The original purpose of the EB-5 law was to create investments and jobs in rural areas, as well as high unemployment areas, referred to as “Targeted Employment Areas” (“TEA”). To encourage investments in these areas, the minimum investment in a project located in a TEA was set at a discounted level of $500,000, compared to $1,000,000 for a project not located in a TEA. Developers strive to have the location of their projects qualify as a TEA because immigrants seeking the EB-5 visa strongly prefer to invest in areas where the lesser minimum investment level applies, especially if they believe the investment will result in their receipt of a visa and a return of their capital investment.

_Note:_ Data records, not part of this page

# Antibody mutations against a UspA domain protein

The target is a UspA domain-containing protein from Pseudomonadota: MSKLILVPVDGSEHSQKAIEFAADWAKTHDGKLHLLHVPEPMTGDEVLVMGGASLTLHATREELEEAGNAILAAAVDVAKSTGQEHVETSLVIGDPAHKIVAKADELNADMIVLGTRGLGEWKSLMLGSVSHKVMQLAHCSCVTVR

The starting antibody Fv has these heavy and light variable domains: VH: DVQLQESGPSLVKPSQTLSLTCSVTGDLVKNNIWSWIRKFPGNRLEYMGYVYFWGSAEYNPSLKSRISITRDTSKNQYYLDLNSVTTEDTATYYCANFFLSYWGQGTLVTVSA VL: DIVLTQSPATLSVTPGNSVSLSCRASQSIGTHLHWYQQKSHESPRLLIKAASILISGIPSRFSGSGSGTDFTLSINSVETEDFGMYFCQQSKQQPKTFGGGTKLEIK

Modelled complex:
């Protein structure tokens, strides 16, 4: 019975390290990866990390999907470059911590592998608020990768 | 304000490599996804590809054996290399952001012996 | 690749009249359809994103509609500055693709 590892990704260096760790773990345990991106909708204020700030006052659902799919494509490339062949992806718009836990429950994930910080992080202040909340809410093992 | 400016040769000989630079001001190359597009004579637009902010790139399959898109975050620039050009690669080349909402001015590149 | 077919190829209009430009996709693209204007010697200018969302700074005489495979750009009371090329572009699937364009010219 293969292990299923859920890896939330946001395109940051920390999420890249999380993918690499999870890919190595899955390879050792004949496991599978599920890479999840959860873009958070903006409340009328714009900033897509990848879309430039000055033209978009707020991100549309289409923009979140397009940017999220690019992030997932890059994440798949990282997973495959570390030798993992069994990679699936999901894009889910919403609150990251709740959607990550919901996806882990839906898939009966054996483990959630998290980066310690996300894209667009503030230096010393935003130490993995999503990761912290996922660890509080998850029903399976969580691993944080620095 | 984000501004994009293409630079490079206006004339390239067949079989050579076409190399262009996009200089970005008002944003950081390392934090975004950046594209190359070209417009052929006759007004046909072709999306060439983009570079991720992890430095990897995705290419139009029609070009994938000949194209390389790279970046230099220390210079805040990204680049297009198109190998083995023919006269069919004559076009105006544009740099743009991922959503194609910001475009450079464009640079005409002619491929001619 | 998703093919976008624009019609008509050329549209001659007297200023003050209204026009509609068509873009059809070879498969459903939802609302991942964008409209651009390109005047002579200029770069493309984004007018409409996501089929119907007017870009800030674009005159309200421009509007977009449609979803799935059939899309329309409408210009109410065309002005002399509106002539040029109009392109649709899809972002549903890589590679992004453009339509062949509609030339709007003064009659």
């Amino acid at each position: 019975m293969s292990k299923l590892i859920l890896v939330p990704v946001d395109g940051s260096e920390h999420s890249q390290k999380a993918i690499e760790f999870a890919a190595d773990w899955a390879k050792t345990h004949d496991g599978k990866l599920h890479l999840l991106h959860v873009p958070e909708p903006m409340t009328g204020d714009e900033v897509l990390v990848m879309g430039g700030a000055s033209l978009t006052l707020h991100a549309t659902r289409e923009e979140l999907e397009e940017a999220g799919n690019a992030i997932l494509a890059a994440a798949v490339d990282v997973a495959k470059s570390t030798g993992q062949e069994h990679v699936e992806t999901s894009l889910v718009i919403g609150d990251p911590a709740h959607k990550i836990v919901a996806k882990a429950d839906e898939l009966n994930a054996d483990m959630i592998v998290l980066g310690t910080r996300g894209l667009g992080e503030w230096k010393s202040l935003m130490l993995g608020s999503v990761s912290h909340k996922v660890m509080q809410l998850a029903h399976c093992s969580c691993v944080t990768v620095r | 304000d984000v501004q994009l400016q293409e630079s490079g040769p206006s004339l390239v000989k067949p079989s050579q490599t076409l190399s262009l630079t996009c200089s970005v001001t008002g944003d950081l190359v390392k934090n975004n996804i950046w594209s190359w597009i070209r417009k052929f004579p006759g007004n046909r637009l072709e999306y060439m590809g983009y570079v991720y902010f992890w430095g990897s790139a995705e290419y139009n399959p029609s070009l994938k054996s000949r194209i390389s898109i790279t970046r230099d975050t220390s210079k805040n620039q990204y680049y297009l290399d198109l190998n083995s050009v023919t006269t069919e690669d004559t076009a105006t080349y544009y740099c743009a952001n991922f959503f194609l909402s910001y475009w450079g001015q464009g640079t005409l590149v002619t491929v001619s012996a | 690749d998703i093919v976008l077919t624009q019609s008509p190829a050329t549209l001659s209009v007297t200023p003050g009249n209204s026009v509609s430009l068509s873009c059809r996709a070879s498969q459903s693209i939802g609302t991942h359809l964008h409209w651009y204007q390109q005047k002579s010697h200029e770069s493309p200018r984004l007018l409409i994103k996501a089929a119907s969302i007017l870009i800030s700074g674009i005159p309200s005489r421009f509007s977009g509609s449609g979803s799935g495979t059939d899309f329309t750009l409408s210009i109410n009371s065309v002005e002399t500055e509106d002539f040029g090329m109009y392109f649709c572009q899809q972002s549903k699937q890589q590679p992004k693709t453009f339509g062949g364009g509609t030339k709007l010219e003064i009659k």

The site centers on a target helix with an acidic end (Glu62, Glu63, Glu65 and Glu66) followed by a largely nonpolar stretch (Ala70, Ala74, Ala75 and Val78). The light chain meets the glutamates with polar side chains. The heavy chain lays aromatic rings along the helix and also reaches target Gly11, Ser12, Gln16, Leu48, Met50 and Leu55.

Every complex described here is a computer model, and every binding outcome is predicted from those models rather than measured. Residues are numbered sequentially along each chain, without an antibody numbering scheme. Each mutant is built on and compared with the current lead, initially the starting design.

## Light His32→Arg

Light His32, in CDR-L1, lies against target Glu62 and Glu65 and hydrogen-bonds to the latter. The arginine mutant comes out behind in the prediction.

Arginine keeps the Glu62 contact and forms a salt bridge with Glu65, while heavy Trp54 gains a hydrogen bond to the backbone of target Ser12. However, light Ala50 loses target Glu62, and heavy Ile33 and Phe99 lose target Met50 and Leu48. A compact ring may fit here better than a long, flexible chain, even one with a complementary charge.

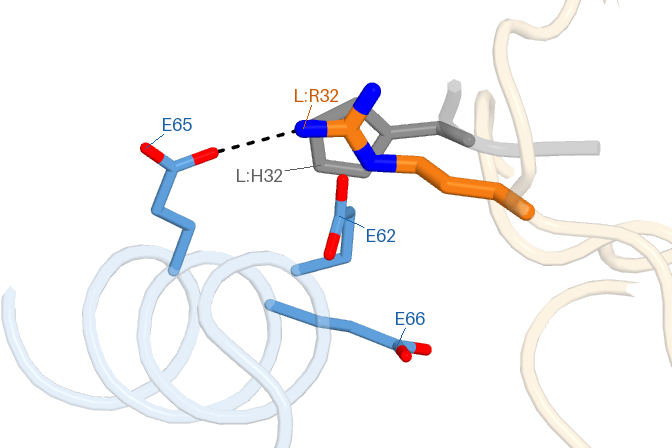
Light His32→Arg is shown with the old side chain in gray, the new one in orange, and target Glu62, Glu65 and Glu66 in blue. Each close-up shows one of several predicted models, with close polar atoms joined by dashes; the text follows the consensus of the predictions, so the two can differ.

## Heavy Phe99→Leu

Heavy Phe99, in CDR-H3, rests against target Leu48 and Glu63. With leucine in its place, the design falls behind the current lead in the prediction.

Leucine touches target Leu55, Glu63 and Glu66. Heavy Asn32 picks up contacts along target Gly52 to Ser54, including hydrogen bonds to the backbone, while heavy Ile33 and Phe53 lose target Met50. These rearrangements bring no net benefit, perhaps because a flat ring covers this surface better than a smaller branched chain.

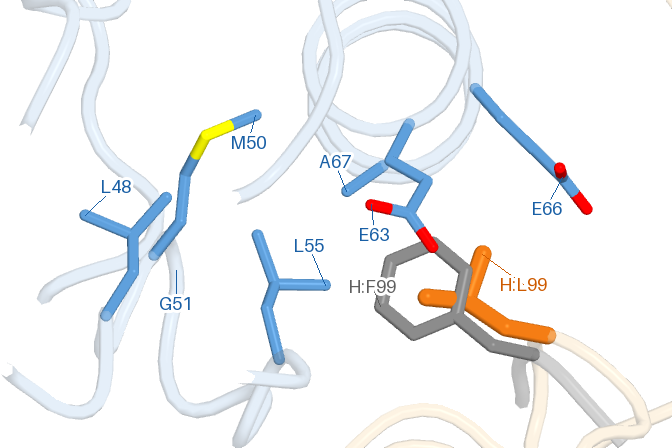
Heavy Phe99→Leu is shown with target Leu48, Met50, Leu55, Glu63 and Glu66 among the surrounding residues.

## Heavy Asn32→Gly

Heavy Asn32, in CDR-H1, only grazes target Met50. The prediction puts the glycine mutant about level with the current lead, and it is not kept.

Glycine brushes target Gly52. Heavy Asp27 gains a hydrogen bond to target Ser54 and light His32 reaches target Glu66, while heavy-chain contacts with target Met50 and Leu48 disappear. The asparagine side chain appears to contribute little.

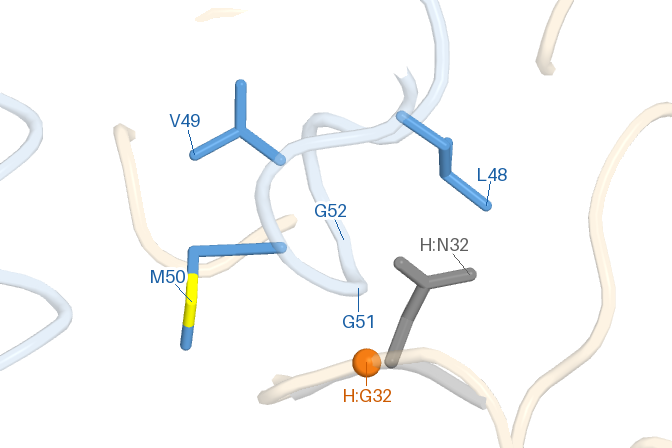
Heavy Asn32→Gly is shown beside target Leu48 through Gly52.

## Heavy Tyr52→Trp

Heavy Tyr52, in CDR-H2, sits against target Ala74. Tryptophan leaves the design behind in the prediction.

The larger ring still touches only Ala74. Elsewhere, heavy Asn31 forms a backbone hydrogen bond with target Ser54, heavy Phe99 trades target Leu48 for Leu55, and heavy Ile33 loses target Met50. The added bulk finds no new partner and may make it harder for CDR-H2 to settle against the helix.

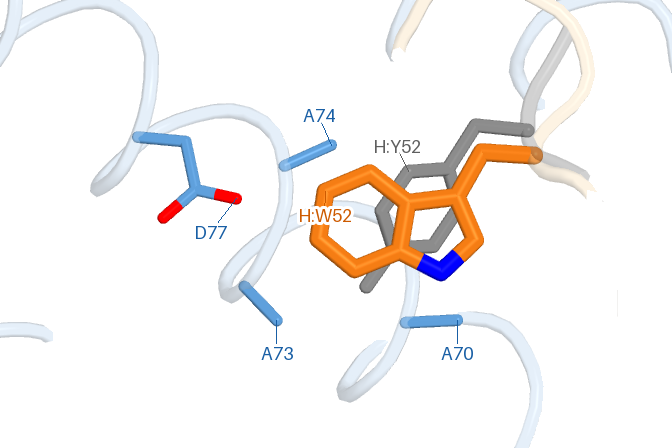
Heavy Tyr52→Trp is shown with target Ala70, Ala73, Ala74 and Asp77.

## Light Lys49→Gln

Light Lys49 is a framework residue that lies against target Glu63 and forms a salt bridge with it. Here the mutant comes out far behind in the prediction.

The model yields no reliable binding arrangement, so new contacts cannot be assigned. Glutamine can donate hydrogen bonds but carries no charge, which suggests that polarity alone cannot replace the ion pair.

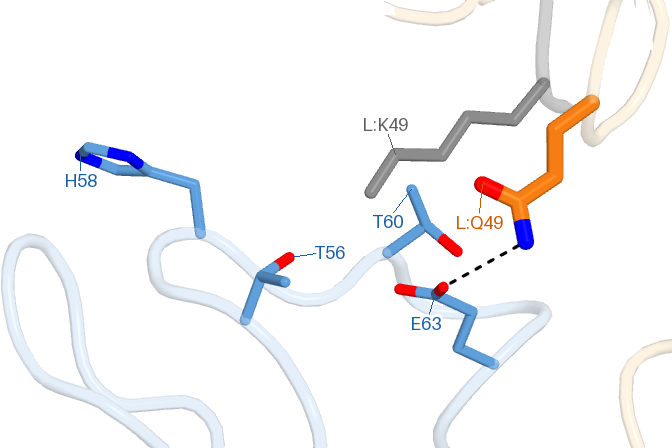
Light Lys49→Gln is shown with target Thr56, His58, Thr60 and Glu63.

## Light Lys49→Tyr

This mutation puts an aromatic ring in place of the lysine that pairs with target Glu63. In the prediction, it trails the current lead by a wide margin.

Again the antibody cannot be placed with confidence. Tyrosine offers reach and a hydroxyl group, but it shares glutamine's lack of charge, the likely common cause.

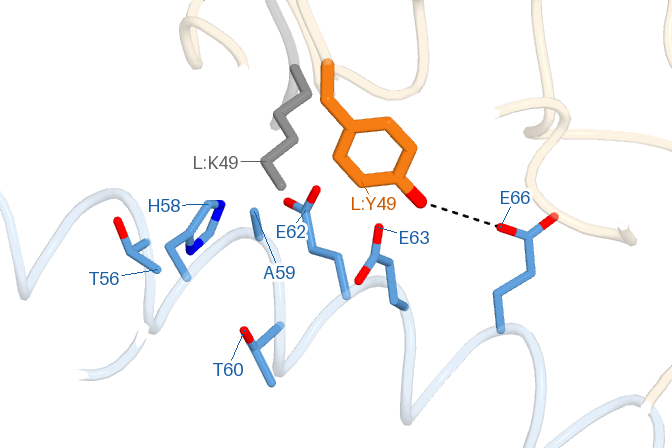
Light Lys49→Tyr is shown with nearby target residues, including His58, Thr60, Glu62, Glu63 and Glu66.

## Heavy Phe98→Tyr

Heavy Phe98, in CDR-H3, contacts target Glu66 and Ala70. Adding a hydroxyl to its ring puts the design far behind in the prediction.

Some members of Congress and other critics had become outraged by the growing trend of projects qualifying as TEAs that are located in thriving urban areas and commanding the lion’s share of EB-5 investment dollars. With the approval delegated to individual states, each of which was authorized to set its own rules and motivated to retain economic development within its own borders, projects in even the most affluent parts of the country were able to routinely qualify for the discounted investment level by combining contiguous census tracts (starting with the project site and often extending in unnatural configurations to remote sites miles away) until the weighted average met or exceeded the high unemployment threshold required by the law. This census tract aggregation is referred to pejoratively as “gerrymandering.” Thus, gerrymandering rendered the two level investment threshold meaningless and immigrants flocked to invest in luxury projects by major developers in urban areas. (4-5)
The authors conclude,
Congress should focus more attention on visa reserves and the types of projects that merit any special visa priority. As explained in the visa reserves section of this paper, immigrant investors are likely to place increasing importance on this issue in the near future as visa waiting periods rise. A project’s qualification for visa reserves might become as important a factor in the immigrant’s investment decision as the TEA status of a particular project. (48)
This type of program rubs many people the wrong way — Green Cards for Sale! — so it is important that is designed and implemented properly. As such, the authors make some valuable suggestions as to what EB-5 2.0 should look like.